I'm now sure what the exact wording of your specific question is @LePetitMaman but I'm guessing it's to do with your comment "I'm saying that if you can't prioritise putting food in your mouth over getting multiple beauty treatments, then you need to accept that is the issue. It's not that you have no money. You just want to spend beyond your means on luxury items then pretend you had no agency over that choice, or are entitled/deserve it."
I would (and do) spend money on lashes/brows and prioritise it over healthy food some weeks. I even use my PIP to pay for these. Judge away! I fully accept responsibility for what you are judging me for.
I have alopecia (as part multiple disabilities) and it's fucking shit. It's something that for some reason is the final nail in the coffin for me when I've lost everything else like career, health, life with my DC, mobility, normal lifespan etc. It just depresses the hell out of me and makes me so down on top of everything else. So I pay for specialist lashes and brows and use my PIP and yes, some weeks I'll eat toast/cereal to pay for it. It makes me feel like a million dollars when I have them done, I look forward so much to having them done, and my mental health is just as important as my physical health (and it's something, unlike my physical health I can control).
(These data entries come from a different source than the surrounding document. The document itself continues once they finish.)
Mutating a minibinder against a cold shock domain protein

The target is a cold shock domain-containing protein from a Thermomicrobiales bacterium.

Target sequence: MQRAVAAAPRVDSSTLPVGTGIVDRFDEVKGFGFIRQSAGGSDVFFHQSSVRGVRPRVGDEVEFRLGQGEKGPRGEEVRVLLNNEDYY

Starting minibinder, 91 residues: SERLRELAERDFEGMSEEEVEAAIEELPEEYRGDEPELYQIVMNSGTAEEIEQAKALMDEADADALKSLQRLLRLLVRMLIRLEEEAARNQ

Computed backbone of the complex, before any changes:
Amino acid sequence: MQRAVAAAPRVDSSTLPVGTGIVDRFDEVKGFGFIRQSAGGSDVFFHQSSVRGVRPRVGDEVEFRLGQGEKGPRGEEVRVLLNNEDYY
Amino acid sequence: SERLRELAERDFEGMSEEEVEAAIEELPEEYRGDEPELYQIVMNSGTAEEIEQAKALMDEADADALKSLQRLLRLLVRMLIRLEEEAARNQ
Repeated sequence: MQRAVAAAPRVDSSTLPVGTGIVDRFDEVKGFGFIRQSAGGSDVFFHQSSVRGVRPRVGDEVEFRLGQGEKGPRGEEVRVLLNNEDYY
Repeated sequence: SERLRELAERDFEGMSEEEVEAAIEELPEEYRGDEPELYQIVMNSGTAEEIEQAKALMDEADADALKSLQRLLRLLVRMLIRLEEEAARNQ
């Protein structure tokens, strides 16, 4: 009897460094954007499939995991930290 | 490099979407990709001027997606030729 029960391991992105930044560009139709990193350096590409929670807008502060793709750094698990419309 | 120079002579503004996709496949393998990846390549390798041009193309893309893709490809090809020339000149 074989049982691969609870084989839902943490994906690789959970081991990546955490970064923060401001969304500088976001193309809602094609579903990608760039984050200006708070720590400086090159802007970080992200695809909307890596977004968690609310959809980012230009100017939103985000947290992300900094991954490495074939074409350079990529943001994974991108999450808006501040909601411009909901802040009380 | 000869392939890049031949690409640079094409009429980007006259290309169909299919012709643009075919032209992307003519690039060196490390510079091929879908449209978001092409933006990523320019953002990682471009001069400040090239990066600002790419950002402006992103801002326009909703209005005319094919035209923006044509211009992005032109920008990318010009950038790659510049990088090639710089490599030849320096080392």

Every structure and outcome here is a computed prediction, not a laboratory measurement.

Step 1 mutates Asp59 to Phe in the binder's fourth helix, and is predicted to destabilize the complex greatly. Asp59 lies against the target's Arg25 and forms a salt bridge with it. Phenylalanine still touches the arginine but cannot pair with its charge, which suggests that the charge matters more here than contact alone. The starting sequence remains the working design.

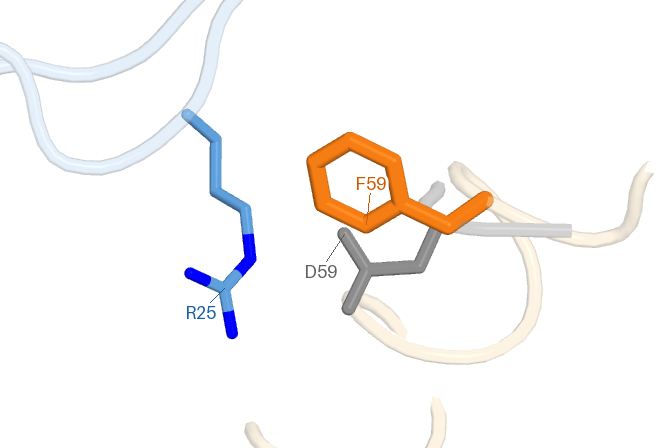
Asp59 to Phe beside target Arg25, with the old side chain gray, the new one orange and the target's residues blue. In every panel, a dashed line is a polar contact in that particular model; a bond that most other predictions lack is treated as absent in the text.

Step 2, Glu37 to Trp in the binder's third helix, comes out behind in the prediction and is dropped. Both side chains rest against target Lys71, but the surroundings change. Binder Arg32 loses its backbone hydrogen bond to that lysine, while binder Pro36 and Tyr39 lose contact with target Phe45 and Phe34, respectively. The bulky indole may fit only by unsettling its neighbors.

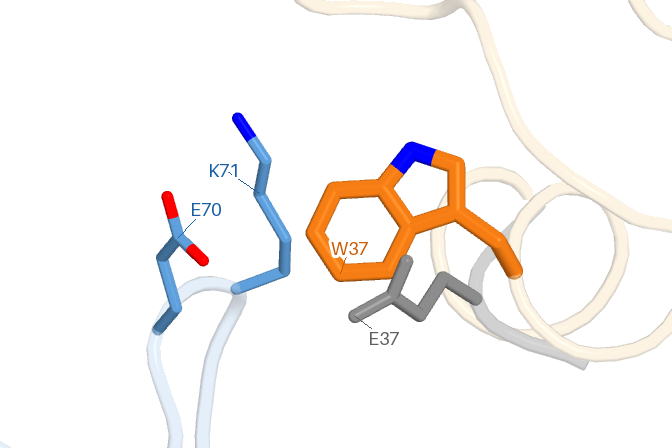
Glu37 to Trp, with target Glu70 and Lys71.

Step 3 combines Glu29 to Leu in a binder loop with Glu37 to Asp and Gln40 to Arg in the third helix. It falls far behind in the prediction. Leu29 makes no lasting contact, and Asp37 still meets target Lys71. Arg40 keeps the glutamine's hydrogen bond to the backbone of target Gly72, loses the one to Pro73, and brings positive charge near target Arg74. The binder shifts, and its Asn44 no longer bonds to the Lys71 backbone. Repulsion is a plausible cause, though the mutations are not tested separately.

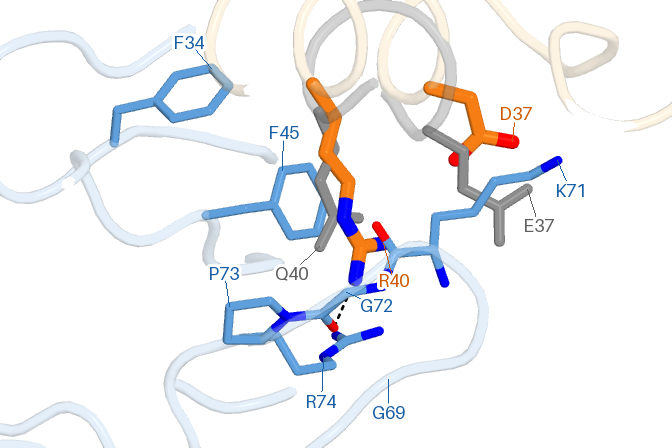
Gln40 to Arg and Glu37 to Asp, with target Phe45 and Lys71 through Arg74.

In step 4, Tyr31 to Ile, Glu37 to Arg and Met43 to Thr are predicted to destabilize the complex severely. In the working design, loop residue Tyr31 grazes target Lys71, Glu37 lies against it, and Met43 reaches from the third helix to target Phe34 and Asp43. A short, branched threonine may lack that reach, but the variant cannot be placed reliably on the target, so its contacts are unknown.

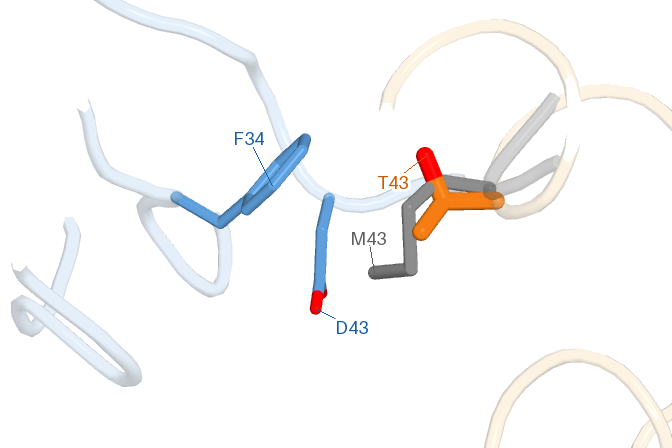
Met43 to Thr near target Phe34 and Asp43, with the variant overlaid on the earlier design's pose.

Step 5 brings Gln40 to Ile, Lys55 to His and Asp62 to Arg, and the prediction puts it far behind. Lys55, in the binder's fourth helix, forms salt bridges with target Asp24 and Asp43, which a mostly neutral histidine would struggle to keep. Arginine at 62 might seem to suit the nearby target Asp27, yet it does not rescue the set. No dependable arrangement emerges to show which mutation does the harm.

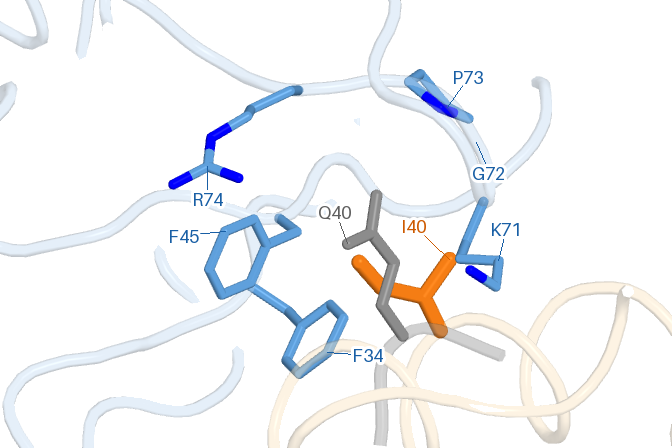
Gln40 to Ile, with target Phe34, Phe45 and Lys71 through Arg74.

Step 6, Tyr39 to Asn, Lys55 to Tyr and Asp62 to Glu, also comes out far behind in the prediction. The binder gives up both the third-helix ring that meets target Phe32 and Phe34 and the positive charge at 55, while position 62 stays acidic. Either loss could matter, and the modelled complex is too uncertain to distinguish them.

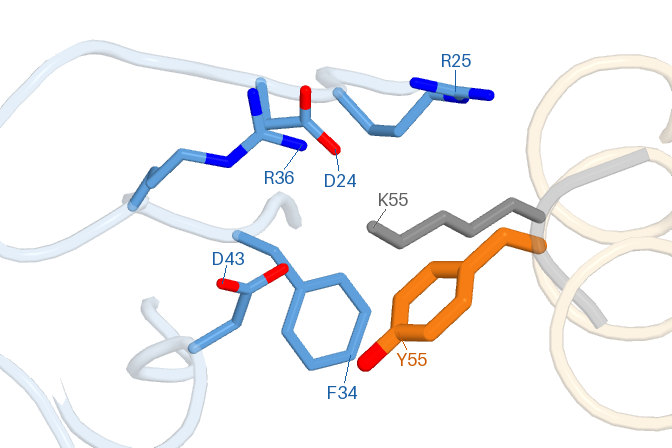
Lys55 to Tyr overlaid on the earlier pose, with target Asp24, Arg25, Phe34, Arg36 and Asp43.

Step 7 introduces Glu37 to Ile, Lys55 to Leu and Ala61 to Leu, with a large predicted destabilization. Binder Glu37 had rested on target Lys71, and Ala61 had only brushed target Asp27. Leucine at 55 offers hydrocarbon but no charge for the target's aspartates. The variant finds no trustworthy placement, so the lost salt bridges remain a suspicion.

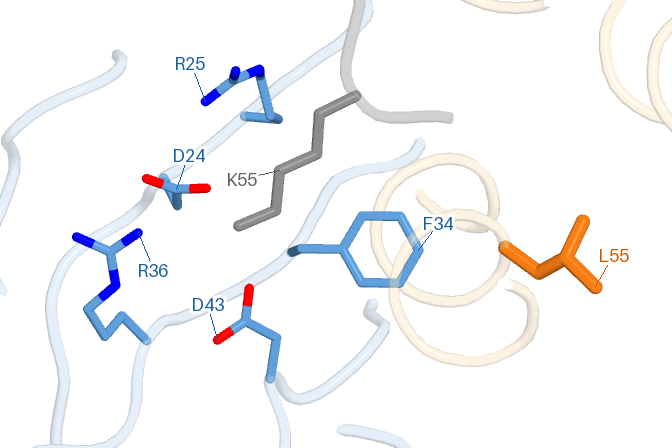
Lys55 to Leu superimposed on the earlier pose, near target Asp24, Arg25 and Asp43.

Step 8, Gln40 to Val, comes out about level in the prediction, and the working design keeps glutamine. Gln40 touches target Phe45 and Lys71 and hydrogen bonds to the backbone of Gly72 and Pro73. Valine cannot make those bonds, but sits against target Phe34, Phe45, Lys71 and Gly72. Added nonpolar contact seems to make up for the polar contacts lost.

They make me happy. Maybe I'm vain and superficial, I don't know. I just know it's something that makes me happy and I will prioritise it, while I can.
No doubt you'll judge me and say my money would be better spent on therapy as I'm clearly fucked up, but I have a limited time left, I want my DC to remember me looking smiley and enjoy having photos taken with them. I wear nice nighties and I bat my lashes.
I want to think I look slightly glamorous and pretty, I know in reality I'm more like a half dead half bald vampire crossed with Barbara Cartland, but fuck it. I feel pretty and it makes me feel happy.
I believe I'm entitled to make this choice and you believe you're entitled to judge me for it <shrug> I know who I'd rather be out of the two of us. I know which kind of person I'd rather be. I sure don't go around judging people "the minute they open their mouth". If I was, I think I'd feel a bit ashamed of myself and wouldn't admit it, let alone be proud of it.